Beginning with the line that holds "A: They are predicted to impair binding greatly." and finishing with the line that holds "## Design 4", repeat the listing exactly, leaving every picture out.

═════ PROVIDED RECORDS ═════

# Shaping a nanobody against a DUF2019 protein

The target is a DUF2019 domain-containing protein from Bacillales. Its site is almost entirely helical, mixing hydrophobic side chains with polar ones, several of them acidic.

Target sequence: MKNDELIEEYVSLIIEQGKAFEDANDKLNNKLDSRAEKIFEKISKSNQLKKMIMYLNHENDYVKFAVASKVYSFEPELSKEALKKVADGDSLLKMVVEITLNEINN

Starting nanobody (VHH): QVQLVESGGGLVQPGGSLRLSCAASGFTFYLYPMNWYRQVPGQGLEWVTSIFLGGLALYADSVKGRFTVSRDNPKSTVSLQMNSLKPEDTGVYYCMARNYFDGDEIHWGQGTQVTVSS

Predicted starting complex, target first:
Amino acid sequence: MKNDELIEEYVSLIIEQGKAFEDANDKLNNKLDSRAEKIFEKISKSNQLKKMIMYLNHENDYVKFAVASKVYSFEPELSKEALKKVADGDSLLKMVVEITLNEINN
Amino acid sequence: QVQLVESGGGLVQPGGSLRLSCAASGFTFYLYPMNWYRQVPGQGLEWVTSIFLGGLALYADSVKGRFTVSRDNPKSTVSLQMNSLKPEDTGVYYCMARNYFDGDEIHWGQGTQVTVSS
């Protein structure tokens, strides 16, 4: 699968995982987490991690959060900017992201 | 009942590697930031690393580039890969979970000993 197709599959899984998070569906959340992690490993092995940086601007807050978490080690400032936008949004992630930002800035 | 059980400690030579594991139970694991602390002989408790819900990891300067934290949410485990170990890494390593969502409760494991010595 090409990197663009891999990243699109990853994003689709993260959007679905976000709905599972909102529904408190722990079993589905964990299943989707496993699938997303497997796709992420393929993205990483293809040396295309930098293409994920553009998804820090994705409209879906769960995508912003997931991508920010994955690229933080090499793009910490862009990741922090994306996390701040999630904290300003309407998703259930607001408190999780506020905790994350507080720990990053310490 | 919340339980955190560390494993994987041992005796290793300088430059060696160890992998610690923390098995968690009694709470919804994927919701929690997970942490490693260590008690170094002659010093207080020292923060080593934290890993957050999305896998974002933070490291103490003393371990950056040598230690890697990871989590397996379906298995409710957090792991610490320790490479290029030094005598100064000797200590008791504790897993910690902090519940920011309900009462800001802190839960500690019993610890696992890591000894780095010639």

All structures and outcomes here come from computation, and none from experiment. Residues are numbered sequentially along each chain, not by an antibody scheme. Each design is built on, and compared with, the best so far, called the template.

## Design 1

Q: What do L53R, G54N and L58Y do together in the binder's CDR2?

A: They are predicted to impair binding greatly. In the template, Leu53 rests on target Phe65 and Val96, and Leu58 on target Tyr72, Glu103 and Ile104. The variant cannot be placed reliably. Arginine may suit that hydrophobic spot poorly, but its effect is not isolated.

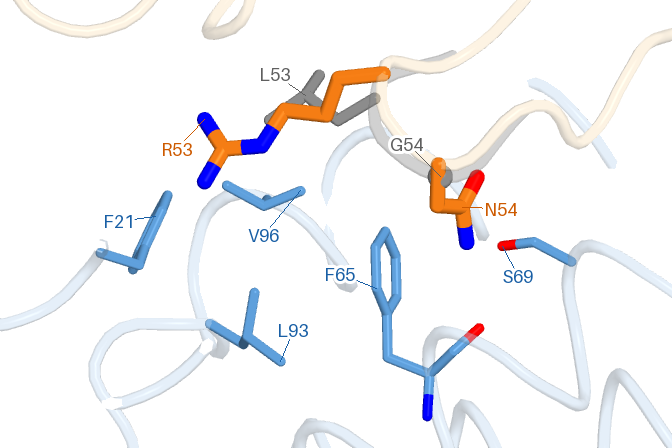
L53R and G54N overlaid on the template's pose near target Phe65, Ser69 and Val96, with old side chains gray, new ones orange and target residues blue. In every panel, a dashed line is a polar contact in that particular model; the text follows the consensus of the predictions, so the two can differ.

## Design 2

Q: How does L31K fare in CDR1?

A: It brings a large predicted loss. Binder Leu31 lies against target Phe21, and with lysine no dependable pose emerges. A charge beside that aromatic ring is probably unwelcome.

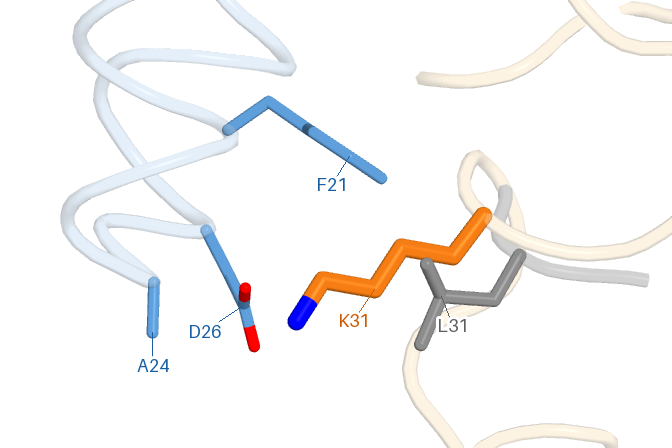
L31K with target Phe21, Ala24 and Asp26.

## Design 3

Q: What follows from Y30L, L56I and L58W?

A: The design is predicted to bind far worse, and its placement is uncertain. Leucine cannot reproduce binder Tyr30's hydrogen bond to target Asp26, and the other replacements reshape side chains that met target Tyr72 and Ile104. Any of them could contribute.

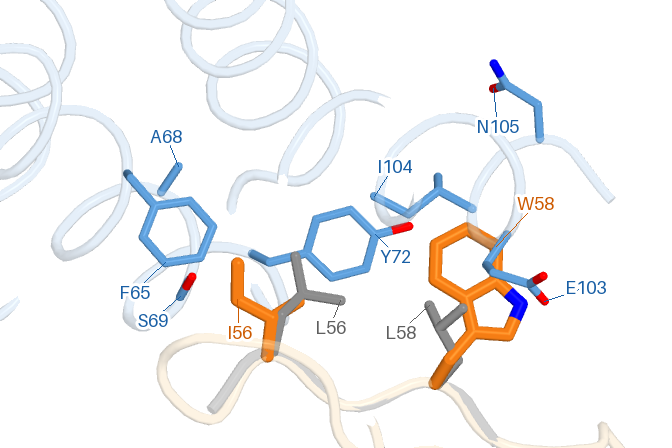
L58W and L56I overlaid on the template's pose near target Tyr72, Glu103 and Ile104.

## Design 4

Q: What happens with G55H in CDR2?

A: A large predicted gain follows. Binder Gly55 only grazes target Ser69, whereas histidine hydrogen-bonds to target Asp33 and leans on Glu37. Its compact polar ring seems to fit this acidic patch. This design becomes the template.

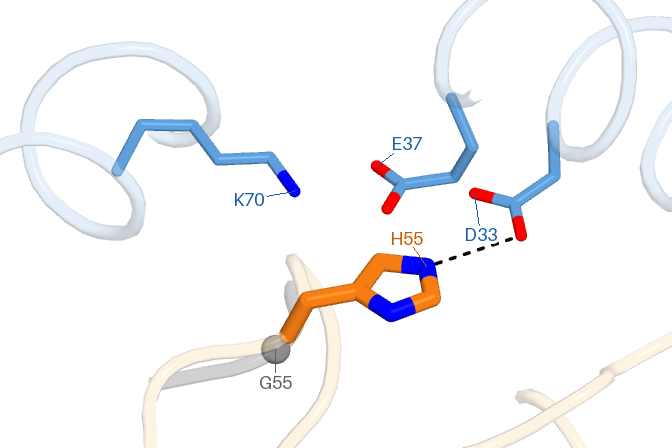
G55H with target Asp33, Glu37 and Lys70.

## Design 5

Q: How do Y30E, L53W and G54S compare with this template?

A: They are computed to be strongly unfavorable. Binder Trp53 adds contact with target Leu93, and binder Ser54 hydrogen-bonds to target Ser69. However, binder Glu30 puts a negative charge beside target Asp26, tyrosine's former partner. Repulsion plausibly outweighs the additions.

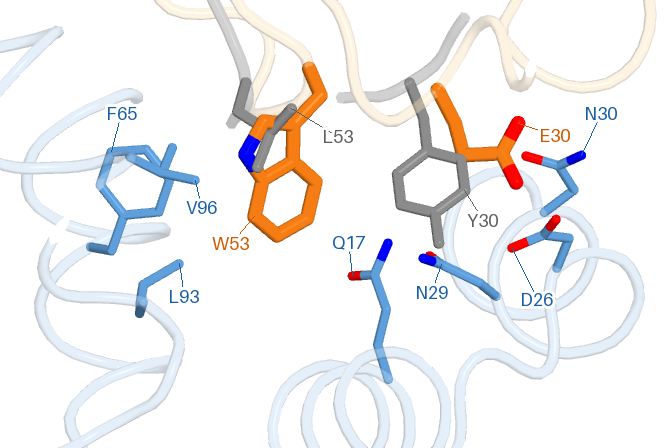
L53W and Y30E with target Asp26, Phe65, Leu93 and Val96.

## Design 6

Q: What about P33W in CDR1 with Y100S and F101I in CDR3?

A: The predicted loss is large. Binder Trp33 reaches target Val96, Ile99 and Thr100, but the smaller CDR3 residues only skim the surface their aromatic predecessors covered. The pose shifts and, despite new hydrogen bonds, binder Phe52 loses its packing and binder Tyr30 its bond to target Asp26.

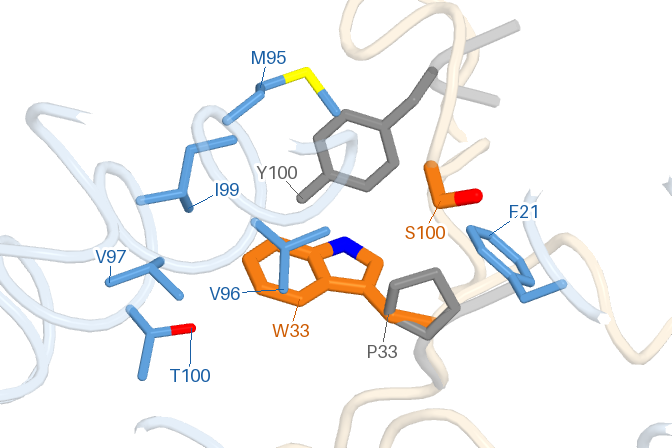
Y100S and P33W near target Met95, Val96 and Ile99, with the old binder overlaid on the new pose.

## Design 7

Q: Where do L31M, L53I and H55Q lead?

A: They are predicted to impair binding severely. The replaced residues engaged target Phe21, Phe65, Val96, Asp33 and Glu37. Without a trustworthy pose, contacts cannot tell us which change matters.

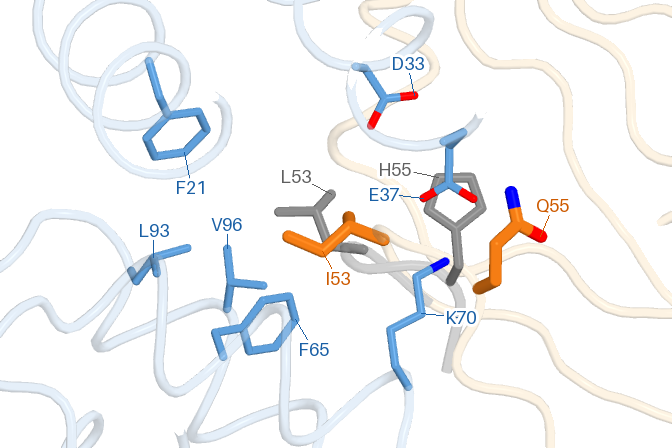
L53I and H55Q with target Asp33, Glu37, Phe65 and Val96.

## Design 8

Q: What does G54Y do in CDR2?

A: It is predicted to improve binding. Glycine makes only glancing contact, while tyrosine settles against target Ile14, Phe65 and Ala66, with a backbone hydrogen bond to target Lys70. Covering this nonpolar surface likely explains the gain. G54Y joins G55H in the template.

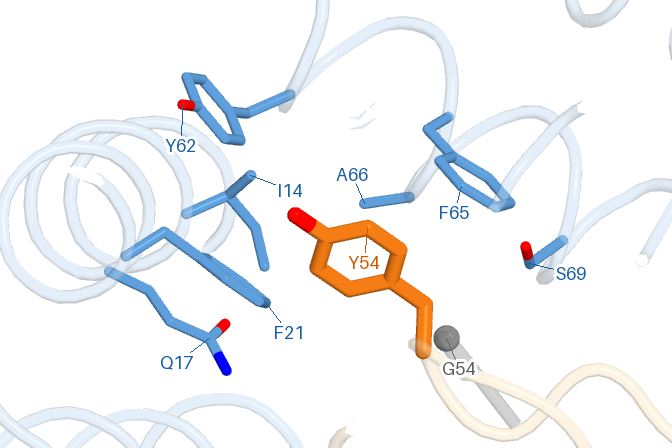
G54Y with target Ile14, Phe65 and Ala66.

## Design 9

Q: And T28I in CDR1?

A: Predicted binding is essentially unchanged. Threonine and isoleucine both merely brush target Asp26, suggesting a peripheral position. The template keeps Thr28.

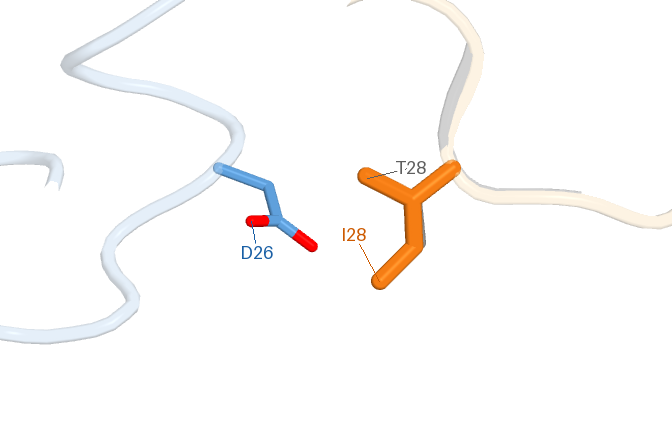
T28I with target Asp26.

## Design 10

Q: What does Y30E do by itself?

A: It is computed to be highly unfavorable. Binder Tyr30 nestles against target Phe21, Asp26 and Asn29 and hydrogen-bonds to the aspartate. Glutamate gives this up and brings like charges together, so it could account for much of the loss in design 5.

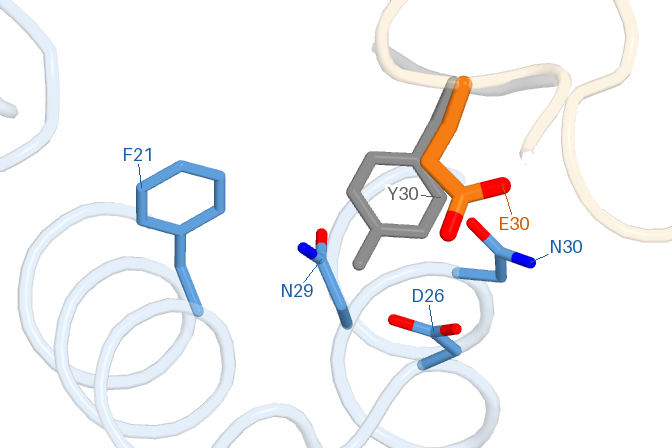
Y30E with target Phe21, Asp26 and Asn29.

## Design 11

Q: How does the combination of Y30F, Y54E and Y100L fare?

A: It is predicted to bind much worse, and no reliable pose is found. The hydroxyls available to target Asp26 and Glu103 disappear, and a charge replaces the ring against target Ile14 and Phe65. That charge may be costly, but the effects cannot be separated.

═════

» RESPONSE AREA
A: They are predicted to impair binding greatly. In the template, Leu53 rests on target Phe65 and Val96, and Leu58 on target Tyr72, Glu103 and Ile104. The variant cannot be placed reliably. Arginine may suit that hydrophobic spot poorly, but its effect is not isolated.

L53R and G54N overlaid on the template's pose near target Phe65, Ser69 and Val96, with old side chains gray, new ones orange and target residues blue. In every panel, a dashed line is a polar contact in that particular model; the text follows the consensus of the predictions, so the two can differ.

## Design 2

Q: How does L31K fare in CDR1?

A: It brings a large predicted loss. Binder Leu31 lies against target Phe21, and with lysine no dependable pose emerges. A charge beside that aromatic ring is probably unwelcome.

L31K with target Phe21, Ala24 and Asp26.

## Design 3

Q: What follows from Y30L, L56I and L58W?

A: The design is predicted to bind far worse, and its placement is uncertain. Leucine cannot reproduce binder Tyr30's hydrogen bond to target Asp26, and the other replacements reshape side chains that met target Tyr72 and Ile104. Any of them could contribute.

L58W and L56I overlaid on the template's pose near target Tyr72, Glu103 and Ile104.

## Design 4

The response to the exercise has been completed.